Thüringische Landeszeitung (Eisenach)
Belcanto unterm Regenschirm
Statt Trübsal blasen gute Laune: Solisten, Musiker und Publikum auf Abstand vereint bei Opern- und Operettengala
Gera. Äcker und Wälder gieren nach Regen, aus ihrem Haus vertriebene Künstler dagegen könnten gut auf ihn verzichten, wenn sie nach drei Monaten Corona-Zwangspause wenigstens im Freien wieder Singen und Musizieren dürfen. Regen vereitelte schon am Vortag die Premiere der liebevoll von Musiktheater und Philharmonischem Orchester Altenburg Gera geschmiedeten Opern- und Operettengala in Altenburg, doch Freitag in Gera sollte es klappen!
Aber, auch hier verheißt der Blick in den Himmel Trübes, ebenfalls das von Kay Kuntze online befragte Wetterorakel.
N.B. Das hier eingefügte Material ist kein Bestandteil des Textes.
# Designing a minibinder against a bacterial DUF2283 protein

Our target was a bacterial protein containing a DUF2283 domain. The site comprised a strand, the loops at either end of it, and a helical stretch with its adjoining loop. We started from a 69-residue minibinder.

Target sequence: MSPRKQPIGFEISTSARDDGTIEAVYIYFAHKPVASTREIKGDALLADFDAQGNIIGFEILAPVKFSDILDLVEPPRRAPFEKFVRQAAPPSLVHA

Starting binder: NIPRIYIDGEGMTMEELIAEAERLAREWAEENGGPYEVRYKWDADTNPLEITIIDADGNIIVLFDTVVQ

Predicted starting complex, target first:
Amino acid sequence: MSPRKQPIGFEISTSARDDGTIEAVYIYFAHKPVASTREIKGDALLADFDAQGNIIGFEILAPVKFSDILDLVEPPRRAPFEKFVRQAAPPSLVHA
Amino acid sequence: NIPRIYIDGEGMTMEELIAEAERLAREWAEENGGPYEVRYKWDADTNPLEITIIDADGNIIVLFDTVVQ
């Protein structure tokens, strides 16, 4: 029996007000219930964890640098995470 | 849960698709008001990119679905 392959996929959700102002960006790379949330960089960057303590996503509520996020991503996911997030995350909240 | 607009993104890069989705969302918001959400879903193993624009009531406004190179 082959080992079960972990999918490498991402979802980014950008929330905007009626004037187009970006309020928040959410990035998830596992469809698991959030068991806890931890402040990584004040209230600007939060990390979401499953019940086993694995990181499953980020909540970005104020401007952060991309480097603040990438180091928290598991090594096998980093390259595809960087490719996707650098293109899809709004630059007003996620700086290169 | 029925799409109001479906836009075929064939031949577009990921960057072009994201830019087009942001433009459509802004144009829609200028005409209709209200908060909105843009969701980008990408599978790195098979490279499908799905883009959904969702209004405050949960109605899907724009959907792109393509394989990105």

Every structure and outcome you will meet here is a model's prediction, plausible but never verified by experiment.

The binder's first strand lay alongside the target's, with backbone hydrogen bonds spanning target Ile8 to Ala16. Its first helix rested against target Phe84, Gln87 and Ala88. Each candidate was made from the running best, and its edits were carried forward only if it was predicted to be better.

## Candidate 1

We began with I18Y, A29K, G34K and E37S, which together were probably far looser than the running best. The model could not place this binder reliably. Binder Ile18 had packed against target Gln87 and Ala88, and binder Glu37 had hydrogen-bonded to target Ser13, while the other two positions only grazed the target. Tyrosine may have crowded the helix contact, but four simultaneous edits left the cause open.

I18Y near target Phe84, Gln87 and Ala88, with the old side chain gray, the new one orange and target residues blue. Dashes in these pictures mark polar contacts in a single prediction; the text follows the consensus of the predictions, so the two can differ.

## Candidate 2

So dämpft er gleich zur Begrüßung alle Hoffnungen: 20.15 Uhr könnte Regen auf die zwischen Großem Haus und Bühne am Park errichtete Spielstätte fallen und der ausverkauften Gala den Garaus bereiten.
Falls man künftig eine präzise Wettervorhersage benötigt, frage man den Generalintendanten!
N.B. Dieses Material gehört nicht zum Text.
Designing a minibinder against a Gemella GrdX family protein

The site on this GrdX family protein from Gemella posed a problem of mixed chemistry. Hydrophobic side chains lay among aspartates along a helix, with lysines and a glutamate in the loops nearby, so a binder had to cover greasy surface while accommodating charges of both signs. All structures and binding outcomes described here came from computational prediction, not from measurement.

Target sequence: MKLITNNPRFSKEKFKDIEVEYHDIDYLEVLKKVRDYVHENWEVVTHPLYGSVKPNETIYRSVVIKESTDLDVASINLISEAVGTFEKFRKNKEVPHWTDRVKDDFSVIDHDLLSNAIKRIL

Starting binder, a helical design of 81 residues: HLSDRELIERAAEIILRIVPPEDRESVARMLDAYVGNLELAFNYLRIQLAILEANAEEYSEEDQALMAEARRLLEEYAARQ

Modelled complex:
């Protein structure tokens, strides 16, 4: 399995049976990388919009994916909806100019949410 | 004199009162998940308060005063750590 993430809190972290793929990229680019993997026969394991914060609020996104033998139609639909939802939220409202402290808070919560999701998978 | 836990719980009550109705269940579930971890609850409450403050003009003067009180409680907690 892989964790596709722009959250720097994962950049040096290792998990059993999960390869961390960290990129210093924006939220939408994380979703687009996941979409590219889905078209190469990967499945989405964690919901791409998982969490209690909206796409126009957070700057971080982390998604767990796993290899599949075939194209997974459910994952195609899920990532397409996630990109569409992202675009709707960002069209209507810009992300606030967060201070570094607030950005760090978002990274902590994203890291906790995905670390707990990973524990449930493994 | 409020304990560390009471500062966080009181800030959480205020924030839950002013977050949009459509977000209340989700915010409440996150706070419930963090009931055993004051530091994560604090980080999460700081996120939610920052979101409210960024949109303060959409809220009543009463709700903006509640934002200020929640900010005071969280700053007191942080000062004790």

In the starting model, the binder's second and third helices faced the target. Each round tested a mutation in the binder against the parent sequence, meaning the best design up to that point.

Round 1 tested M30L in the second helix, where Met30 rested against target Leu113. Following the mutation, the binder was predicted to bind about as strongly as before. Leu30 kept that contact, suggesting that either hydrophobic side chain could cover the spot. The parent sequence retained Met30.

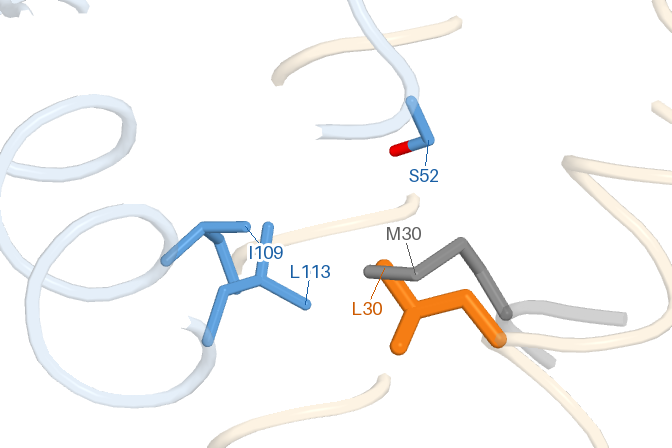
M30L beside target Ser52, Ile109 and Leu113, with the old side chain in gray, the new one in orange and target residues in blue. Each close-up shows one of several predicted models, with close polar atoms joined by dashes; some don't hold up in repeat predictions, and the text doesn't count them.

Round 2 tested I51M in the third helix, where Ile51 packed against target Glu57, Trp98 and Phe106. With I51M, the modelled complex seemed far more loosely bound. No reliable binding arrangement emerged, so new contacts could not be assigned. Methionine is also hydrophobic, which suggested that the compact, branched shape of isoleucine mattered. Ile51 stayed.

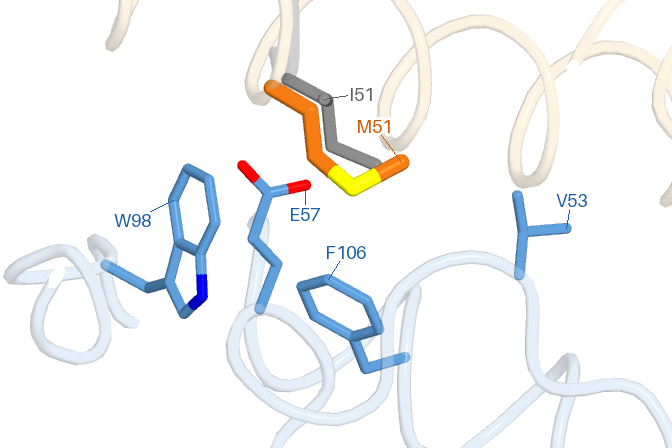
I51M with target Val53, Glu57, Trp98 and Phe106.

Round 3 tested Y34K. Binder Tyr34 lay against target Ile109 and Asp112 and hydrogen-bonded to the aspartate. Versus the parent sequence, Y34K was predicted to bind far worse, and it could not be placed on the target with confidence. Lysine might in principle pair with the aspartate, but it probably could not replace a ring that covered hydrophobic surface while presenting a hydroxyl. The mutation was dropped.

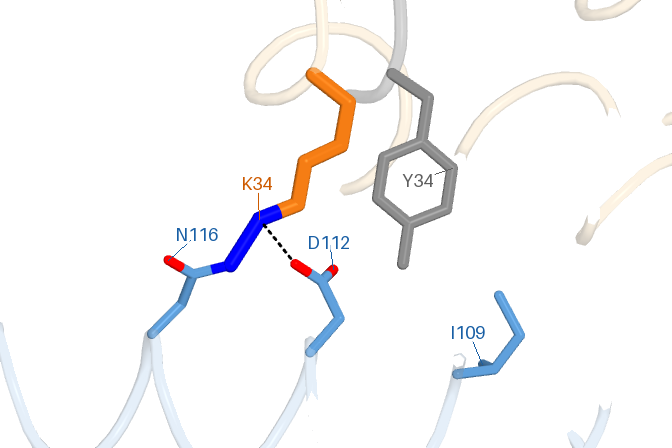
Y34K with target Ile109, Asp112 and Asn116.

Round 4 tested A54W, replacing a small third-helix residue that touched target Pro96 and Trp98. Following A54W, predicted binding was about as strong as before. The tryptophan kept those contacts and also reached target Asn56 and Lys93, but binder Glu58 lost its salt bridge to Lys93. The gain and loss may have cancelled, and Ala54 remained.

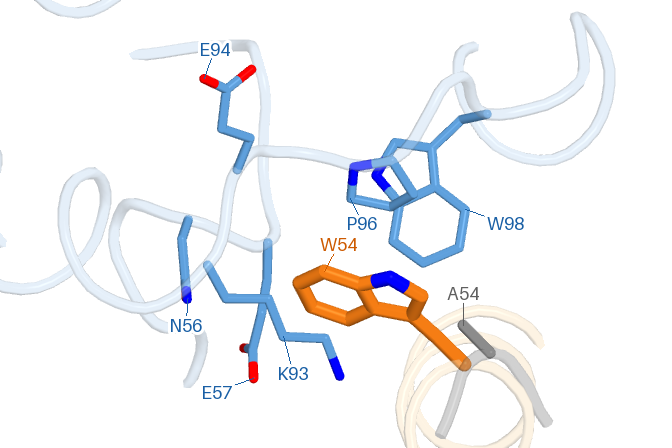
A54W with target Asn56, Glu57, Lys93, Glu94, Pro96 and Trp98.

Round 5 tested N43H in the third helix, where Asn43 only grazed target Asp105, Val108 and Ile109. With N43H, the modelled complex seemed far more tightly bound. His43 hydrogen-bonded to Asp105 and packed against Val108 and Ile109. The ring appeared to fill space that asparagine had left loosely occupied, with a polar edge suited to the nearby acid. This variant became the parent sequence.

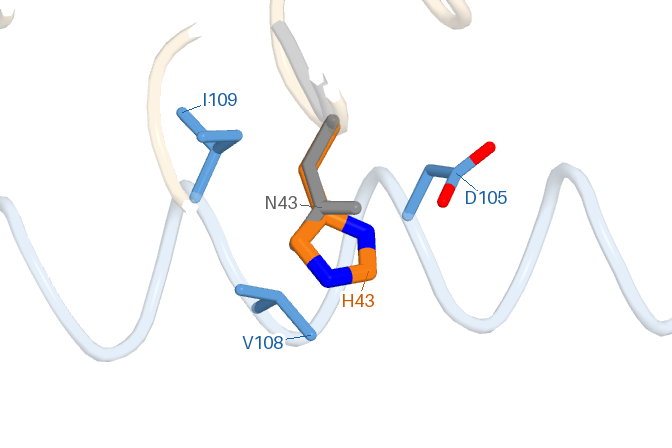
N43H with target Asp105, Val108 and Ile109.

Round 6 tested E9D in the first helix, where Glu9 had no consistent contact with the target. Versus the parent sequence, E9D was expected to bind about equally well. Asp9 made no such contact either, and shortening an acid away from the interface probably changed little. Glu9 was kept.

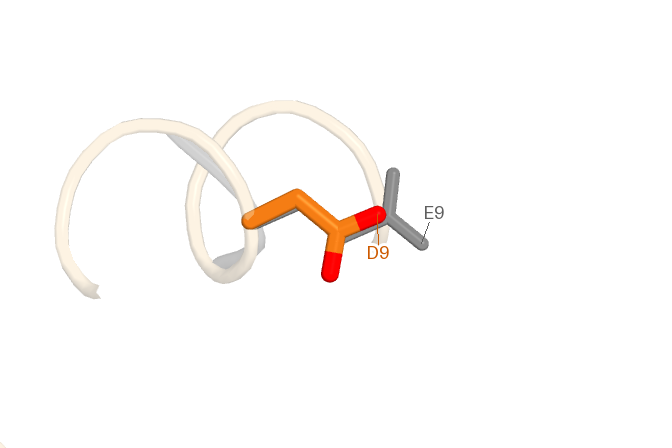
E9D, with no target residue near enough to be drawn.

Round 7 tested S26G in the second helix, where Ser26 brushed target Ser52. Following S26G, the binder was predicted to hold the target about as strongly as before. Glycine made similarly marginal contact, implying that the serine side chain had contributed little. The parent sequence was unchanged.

Um Viertel neun Uhr muss das Publikum die Schirme zücken, noch schreiten die Sänger gelassen durch Pfützen, vom Zeltdach plätschert und pladdert das Nass und bedroht bald Instrumente und Elektrik. Auf den letzten Programmhöhepunkt, die famose Miriam Zubieta und ihre temperamentvolle Arie der Olympia, muss man schließlich verzichten.
Mit „Hoffmanns Erzählung“wäre zum Schluss an eine der glanzvollen vergangenen Inszenierungen erinnert worden. „Der Vetter aus Dingsda“war jüngst da und blieb dann Pandemie bedingt weg, „Eugen Onegin“erwischte das Spielverbot kurz nach und den „Wildschütz“kurz vor der Premiere – sie alle aber erhalten in der kommenden Spielzeit eine neue Chance.
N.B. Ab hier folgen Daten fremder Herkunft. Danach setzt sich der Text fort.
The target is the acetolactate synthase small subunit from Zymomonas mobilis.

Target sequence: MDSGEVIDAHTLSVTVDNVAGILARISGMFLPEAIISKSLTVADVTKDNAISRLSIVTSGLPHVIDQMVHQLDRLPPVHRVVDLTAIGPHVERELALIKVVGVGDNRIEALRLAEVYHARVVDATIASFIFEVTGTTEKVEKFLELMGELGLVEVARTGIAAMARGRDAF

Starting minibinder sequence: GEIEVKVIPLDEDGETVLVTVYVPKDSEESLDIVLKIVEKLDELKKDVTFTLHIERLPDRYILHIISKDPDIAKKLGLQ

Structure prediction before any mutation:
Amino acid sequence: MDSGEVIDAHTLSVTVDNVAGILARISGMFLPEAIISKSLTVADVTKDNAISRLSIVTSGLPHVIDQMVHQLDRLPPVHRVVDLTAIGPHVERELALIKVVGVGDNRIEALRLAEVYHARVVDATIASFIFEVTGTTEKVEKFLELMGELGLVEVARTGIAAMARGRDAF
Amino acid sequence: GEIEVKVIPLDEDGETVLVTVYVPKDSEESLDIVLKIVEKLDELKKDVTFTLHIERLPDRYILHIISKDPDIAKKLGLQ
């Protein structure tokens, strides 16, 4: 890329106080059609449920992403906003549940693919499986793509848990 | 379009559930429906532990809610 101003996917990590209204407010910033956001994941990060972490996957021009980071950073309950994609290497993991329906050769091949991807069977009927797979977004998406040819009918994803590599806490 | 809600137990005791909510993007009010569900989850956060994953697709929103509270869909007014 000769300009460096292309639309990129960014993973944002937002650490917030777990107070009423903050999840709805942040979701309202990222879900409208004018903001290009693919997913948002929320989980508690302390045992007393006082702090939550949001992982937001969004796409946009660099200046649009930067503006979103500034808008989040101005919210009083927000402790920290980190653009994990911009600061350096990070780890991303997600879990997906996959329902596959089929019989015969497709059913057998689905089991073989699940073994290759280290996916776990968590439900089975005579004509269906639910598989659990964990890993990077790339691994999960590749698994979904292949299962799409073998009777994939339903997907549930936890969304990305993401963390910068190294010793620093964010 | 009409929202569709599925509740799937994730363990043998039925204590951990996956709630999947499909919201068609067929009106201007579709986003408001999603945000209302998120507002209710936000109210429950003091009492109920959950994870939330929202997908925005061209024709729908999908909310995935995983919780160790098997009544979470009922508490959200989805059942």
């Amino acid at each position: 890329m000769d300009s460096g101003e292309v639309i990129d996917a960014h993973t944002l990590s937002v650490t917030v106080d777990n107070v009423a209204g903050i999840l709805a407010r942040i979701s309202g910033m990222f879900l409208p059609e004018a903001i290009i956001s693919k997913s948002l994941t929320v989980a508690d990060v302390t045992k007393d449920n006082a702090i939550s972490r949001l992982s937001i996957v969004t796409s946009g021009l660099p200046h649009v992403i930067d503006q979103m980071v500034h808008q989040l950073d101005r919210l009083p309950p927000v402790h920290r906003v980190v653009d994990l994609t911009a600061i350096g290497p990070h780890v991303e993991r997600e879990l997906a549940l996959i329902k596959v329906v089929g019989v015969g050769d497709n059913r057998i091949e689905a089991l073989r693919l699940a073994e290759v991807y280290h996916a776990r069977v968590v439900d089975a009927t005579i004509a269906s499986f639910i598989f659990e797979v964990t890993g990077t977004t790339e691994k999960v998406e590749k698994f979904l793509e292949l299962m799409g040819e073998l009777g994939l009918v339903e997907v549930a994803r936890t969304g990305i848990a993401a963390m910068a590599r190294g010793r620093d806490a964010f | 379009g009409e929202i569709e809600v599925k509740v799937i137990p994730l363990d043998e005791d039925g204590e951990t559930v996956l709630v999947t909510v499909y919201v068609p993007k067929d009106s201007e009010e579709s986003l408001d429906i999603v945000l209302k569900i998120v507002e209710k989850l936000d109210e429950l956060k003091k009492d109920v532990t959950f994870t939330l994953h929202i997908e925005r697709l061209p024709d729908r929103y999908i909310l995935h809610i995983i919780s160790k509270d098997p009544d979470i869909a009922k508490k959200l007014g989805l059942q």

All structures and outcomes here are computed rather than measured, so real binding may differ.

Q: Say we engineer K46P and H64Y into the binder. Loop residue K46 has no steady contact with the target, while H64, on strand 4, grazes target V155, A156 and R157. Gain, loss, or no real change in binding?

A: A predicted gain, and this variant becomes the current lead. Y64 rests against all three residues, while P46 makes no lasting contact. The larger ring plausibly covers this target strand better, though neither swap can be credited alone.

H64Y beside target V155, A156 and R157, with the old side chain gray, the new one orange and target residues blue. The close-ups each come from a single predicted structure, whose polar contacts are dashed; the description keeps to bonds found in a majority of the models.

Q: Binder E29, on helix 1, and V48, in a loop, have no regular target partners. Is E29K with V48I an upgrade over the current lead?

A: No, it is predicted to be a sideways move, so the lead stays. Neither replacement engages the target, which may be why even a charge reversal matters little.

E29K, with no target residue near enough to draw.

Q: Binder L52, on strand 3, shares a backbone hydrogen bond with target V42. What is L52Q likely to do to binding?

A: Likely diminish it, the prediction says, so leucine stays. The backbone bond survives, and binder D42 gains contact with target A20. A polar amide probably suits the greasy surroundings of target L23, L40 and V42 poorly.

Mit einigen der schönsten Arien rühren Johannes Beck und Ulrich Burdack stimmgewaltig die Werbetrommel. Zuvor feiert Anne Preuß anrührend innig den überwältigenden Schmerz, eine „Verkaufte Braut“zu sein.
Im Home-Office haben Miriam Zubieta und Alejandro Lárraga
Schleske schon mal Höhepunkte aus Rossinis „Barbier von Sevilla“trainiert: Bravo Rosina! Bravo Figaro!
Kein bunter Abend kommt ohne Maitre de Plaisir aus. Es gibt hierzulande für die Leitung einer Opernund Operettengala keinen besseren als Kapellmeister Thomas Wicklein, seit Jahr und Tag ein Garant für elegante, intelligente Unterhaltung. Zu Abstandsgebot und anderen Zumutungen zieht er zum Vergnügen aller Sprüche aus einem alten Zauberbuch zurate. Merke: Unterschätze nie Wicklein und die Pandemie!